AI is computer software designed to perceive, reason, and understand.
(a) Historically, computer software works through a series of if/then conditions in which every operation has exactly two possible outcomes (yes/no, on/off, true/false, one/zero).
(b) Human reasoning, on the other hand, is extremely complex, based on deduction, induction, intuition, emotion, and biochemistry, resulting in a range of possible outcomes.

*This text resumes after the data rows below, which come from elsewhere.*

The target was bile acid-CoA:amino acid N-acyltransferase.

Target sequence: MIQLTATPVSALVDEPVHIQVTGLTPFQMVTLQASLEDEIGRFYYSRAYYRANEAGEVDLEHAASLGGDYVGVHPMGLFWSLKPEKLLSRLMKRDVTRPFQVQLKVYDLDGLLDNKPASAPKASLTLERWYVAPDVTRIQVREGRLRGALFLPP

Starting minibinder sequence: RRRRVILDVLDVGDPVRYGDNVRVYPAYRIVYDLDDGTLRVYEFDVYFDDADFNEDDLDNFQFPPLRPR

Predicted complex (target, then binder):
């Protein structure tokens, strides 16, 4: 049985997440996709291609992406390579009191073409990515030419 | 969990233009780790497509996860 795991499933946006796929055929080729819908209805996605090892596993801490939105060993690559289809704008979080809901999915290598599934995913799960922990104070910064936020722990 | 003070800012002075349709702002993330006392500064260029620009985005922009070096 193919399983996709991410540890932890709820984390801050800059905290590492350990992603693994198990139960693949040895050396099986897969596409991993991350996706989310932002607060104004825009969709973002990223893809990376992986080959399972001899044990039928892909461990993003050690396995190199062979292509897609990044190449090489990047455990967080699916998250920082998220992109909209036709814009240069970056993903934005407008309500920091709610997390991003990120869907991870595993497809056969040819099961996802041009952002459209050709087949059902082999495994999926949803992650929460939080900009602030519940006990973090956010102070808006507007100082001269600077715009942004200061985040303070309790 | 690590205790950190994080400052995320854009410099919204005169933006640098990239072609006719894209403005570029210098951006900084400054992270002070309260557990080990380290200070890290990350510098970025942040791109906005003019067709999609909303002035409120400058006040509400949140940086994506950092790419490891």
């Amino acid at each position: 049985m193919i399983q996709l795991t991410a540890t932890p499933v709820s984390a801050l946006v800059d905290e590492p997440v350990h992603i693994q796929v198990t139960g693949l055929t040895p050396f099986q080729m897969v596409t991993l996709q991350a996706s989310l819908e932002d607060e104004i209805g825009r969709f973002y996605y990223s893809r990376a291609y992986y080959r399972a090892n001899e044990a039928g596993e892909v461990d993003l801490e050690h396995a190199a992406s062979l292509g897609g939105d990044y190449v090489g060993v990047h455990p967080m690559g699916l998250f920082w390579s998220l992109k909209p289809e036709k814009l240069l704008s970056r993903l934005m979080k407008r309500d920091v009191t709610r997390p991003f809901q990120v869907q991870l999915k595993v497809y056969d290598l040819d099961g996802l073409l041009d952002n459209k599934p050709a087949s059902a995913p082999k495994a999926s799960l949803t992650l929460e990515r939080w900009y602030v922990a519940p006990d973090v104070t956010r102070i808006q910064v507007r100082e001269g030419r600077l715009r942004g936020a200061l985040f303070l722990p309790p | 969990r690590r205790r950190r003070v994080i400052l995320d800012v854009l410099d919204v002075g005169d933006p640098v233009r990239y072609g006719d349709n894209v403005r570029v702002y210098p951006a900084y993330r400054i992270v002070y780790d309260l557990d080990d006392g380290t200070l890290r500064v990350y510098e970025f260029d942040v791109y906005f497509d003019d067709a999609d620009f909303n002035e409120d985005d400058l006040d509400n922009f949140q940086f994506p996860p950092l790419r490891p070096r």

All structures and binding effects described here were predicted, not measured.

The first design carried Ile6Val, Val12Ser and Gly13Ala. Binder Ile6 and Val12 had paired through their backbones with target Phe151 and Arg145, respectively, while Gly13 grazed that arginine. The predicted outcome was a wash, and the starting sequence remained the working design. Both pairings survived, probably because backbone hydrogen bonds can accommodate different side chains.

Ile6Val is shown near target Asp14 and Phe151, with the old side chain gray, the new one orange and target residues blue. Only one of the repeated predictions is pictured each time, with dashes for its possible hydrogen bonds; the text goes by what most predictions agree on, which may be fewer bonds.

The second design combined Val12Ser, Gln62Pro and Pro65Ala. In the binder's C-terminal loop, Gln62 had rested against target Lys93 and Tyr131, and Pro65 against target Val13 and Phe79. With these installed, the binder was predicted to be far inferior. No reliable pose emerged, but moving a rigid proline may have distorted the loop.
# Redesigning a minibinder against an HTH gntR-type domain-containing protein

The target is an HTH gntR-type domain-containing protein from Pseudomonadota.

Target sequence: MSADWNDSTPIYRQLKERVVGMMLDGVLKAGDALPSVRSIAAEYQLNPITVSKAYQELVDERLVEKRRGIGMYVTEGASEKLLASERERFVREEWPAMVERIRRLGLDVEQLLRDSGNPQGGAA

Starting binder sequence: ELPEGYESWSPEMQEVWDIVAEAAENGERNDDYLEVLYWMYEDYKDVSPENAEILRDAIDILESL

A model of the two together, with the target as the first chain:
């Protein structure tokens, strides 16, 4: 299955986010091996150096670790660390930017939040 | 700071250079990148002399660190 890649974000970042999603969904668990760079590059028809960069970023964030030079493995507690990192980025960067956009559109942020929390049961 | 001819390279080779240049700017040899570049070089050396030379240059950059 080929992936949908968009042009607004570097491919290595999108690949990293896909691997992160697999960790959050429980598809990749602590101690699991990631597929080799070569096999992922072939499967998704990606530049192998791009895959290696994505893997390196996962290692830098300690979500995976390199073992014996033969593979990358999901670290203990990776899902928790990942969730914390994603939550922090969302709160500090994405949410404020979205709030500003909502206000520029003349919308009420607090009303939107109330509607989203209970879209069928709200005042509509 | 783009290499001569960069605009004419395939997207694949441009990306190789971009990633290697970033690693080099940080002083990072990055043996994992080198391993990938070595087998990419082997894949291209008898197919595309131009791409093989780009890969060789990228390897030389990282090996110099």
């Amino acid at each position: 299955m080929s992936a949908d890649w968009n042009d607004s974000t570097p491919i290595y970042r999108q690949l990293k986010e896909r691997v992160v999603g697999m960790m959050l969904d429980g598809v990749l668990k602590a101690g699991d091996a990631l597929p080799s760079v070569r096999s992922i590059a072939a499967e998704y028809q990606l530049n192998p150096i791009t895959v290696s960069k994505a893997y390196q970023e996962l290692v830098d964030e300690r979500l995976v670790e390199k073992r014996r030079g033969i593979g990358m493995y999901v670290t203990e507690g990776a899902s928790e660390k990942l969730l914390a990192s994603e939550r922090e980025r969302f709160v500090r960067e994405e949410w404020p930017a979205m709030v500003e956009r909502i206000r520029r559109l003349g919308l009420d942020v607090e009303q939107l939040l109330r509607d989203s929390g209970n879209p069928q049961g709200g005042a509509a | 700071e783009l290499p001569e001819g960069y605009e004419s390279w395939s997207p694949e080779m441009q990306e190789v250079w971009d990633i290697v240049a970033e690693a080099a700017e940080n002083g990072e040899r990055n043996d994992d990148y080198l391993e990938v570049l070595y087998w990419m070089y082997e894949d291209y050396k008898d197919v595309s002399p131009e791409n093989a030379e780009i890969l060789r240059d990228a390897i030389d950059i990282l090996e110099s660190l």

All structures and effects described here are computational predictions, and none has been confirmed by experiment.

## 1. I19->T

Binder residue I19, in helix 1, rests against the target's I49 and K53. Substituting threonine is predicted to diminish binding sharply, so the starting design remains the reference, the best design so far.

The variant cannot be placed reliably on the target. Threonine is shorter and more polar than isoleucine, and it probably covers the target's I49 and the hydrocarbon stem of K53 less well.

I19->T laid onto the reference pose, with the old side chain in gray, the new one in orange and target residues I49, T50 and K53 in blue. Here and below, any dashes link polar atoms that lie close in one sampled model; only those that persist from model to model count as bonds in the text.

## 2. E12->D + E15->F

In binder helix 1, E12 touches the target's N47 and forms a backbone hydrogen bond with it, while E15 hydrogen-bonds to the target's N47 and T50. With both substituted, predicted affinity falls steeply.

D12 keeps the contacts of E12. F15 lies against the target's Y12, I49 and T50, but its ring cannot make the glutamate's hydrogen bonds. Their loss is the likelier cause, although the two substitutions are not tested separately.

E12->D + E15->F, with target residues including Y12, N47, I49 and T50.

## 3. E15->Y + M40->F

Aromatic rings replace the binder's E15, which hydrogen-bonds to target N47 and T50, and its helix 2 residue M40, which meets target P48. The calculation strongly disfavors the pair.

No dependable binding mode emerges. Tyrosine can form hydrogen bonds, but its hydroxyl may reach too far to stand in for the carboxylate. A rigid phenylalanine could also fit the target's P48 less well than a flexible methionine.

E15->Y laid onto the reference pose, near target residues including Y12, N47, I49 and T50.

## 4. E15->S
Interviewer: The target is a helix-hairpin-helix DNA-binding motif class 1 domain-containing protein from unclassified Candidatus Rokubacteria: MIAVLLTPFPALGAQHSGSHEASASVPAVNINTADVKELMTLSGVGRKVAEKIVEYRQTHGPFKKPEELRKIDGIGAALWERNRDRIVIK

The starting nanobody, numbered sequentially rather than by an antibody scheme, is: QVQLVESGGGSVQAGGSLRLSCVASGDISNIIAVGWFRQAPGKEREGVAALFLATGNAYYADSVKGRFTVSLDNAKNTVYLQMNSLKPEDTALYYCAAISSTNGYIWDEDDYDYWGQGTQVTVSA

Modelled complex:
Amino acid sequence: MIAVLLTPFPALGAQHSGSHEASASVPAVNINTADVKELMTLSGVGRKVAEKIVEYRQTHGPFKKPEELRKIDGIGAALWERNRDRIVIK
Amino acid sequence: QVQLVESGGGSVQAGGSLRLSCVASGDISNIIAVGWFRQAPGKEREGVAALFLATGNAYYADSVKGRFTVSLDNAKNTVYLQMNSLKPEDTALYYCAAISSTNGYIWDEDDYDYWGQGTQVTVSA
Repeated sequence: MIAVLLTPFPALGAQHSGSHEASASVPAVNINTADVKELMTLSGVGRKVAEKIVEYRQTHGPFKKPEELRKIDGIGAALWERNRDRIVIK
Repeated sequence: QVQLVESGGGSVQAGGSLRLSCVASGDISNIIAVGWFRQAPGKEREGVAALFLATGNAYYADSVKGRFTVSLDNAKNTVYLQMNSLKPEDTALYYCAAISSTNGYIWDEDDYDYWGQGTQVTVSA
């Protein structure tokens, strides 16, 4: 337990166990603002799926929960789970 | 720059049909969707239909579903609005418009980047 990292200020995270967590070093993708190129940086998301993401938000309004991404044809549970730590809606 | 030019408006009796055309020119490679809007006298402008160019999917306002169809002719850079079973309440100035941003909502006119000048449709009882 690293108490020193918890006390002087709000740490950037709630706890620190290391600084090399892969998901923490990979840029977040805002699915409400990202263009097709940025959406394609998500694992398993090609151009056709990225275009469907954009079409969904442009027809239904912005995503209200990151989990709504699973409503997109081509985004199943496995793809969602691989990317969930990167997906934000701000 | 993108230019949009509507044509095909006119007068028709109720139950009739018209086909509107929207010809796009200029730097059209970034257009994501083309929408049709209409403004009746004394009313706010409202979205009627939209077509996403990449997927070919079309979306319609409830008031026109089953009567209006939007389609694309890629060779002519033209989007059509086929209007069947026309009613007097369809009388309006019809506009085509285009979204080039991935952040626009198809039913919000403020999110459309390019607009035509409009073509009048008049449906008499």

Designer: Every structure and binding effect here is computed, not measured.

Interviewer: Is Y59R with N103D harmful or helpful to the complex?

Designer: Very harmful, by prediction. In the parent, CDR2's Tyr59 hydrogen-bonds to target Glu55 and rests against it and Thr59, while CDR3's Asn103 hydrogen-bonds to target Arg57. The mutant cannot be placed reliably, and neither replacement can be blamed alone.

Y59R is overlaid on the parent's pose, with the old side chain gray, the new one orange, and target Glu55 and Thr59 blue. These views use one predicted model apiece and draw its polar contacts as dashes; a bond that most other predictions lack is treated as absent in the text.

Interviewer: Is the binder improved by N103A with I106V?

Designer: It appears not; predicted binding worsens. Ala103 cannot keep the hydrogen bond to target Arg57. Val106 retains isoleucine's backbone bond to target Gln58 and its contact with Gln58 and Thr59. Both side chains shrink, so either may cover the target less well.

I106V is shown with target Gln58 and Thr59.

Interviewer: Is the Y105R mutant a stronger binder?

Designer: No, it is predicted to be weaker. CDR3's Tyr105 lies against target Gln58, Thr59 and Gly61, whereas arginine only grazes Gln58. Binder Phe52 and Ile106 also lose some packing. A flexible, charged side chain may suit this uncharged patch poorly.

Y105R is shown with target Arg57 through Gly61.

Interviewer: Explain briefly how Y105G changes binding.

AI attempts to imitate human decision making, which hinges on this combination of knowledge and intuition (i.e., remembering relationships between variables based on experience). The advantage of AI in a business environment is that IT systems
(a) Can work 24 hours a day
(b) Will not become ill, die, or be hired away
(c) Are extremely fast processors of data, especially if numerous rules (procedures) must be evaluated
There are several types of AI:
1) Neural networks
2) Case-based reasoning systems
3) Rule-based expert systems
4) Intelligent agents
5) An expert system
Two of the most important and most used branches of AI are neural networks and expert systems. Neural networks are made of artificial neurons, connected weights, which are indicative of the strengths of the connections. The neurons are arranged in layers, and depending on the complexity of the application, there could hundreds or thousands of neurons. Iterative propagation of input from one layer of neurons to the next (training) is what enables the neural network to learn from experience. Unlike humans, when a neural is fully trained, it can classify and identify patterns in massive amounts of complex data, at high speeds that cannot be duplicated humans.
An expert system can solve real-world problems using human knowledge and following human reasoning skills. Knowledge and thinking processes of experts are collected and encoded into a knowledge base. From that point on, the expert system could replace or assist the human experts in making complex decisions integrating all the knowledge it has in its knowledge base.